RECORDS TO USE:
******************************
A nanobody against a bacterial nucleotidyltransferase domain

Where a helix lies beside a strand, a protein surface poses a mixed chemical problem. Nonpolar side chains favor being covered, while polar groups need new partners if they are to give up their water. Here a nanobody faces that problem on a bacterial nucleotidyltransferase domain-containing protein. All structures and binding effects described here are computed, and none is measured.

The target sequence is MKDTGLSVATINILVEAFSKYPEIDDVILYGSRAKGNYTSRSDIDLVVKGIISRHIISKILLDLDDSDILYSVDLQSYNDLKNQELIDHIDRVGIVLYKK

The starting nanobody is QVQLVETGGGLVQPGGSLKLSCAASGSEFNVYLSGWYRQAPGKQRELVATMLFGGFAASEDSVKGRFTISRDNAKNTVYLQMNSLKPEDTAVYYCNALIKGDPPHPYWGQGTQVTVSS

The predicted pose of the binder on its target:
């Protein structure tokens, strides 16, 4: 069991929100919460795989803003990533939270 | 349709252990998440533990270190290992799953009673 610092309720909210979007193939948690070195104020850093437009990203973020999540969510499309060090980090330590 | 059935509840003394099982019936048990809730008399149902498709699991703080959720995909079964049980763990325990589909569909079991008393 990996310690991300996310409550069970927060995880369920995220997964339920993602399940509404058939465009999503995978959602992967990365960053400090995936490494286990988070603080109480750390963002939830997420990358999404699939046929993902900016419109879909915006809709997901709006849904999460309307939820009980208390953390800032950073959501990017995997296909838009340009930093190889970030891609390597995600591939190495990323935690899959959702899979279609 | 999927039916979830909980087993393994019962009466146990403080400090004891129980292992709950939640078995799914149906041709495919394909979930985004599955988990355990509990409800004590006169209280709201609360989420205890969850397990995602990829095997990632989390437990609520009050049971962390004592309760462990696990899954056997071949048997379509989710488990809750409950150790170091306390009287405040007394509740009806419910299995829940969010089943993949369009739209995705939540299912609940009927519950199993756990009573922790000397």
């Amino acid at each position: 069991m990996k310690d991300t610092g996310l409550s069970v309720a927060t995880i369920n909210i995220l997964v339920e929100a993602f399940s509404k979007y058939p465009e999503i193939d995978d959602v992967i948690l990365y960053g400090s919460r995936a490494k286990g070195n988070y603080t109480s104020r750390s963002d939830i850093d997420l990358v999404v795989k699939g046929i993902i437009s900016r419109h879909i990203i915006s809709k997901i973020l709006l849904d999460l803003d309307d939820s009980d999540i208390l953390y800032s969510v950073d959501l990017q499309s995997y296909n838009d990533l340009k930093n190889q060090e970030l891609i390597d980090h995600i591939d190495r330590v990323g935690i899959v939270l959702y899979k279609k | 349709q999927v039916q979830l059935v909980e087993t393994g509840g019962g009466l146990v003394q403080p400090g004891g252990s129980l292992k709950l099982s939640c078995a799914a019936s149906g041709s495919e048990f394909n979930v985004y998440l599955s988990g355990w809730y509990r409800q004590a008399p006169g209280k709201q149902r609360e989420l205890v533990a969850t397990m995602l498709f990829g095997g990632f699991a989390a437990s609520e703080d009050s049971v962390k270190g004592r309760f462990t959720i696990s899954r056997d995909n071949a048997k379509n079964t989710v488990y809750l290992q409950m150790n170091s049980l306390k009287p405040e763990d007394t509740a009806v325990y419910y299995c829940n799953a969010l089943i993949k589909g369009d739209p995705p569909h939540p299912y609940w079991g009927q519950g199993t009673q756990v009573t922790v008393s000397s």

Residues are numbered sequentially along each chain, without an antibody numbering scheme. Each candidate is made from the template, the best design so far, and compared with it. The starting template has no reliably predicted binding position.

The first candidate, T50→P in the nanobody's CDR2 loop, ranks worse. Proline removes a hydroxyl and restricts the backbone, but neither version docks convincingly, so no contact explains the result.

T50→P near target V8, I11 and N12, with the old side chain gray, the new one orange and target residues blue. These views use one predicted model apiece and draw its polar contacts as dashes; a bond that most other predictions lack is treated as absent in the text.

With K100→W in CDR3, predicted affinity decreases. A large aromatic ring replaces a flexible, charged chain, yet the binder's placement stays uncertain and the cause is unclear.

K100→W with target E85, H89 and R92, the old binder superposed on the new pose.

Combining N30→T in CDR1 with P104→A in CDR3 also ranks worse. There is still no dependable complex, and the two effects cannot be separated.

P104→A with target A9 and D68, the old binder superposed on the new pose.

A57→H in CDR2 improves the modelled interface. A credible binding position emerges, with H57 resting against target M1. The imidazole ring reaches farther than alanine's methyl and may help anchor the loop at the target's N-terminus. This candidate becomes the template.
******************************
Everything above from the line with "The target sequence" to the line with "The predicted pose", both included, must be repeated exactly, and nothing outside that range.

OUTPUT OF THE EXERCISE:
The target sequence is MKDTGLSVATINILVEAFSKYPEIDDVILYGSRAKGNYTSRSDIDLVVKGIISRHIISKILLDLDDSDILYSVDLQSYNDLKNQELIDHIDRVGIVLYKK

The starting nanobody is QVQLVETGGGLVQPGGSLKLSCAASGSEFNVYLSGWYRQAPGKQRELVATMLFGGFAASEDSVKGRFTISRDNAKNTVYLQMNSLKPEDTAVYYCNALIKGDPPHPYWGQGTQVTVSS

The predicted pose of the binder on its target:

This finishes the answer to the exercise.